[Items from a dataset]
▼

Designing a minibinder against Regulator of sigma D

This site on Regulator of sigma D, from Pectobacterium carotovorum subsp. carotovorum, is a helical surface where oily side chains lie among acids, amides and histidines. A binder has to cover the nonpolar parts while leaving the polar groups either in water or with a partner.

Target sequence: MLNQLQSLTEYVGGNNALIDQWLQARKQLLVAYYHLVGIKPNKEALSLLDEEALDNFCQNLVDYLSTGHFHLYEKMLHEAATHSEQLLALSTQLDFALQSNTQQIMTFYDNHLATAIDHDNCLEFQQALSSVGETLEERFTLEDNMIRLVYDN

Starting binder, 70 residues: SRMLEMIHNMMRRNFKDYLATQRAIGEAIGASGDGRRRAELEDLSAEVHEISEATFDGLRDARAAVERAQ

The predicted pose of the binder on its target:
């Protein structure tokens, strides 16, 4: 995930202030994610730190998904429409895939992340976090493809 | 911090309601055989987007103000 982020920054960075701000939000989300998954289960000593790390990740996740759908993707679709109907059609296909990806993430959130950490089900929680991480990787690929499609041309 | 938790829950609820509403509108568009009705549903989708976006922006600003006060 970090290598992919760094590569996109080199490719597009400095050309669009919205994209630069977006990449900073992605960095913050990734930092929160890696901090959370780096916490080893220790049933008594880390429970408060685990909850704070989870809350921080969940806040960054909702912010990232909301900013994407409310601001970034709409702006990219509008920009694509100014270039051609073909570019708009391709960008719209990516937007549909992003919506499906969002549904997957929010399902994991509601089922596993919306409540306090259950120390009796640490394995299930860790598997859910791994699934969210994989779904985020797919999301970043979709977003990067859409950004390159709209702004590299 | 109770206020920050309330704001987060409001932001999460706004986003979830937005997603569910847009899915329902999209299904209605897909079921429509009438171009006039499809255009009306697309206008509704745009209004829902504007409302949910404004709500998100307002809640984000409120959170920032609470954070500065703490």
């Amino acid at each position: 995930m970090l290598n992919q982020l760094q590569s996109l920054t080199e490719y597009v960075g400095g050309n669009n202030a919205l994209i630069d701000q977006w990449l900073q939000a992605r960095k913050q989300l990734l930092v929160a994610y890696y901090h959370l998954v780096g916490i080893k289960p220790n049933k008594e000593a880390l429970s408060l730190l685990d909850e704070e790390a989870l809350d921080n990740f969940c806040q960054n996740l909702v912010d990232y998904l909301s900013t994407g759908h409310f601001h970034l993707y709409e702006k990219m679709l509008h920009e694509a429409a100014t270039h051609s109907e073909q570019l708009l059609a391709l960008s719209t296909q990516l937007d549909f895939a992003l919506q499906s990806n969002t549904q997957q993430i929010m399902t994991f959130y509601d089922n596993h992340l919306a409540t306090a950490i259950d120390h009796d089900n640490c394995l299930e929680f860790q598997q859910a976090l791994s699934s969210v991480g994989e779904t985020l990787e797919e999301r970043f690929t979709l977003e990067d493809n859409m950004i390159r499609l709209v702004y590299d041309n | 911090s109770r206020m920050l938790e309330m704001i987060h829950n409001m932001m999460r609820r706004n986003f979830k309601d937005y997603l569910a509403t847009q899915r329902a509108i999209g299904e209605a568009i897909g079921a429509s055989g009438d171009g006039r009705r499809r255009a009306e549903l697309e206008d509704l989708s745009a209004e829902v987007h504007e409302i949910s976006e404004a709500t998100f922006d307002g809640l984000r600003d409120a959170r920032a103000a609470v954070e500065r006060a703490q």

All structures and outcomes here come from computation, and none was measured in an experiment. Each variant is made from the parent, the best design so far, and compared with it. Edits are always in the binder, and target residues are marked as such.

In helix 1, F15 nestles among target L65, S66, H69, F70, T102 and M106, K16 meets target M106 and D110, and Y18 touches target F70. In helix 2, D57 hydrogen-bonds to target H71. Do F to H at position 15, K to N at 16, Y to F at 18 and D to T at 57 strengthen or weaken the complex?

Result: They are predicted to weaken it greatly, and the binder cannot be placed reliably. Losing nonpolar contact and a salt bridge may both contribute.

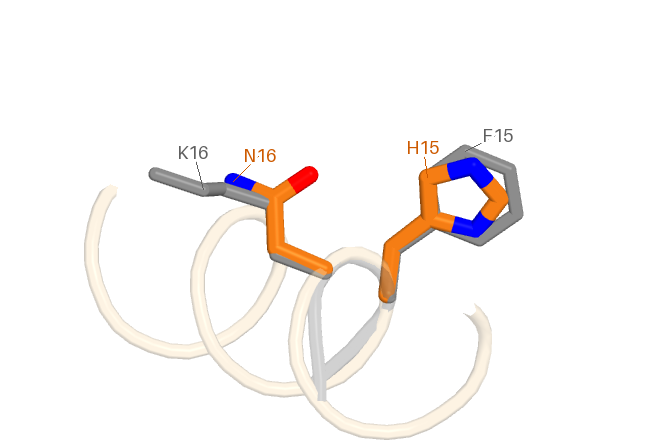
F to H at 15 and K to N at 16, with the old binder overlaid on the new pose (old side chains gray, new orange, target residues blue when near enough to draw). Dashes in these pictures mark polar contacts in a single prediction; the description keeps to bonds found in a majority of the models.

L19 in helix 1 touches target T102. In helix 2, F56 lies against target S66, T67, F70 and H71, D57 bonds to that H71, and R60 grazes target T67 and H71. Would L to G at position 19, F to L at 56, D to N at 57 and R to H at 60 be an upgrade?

▲

| Assignment |
Look through the data and gather every line with the string "sigma" in it.

| The answer |
Designing a minibinder against Regulator of sigma D
This site on Regulator of sigma D, from Pectobacterium carotovorum subsp. carotovorum, is a helical surface where oily side chains lie among acids, amides and histidines. A binder has to cover the nonpolar parts while leaving the polar groups either in water or with a partner.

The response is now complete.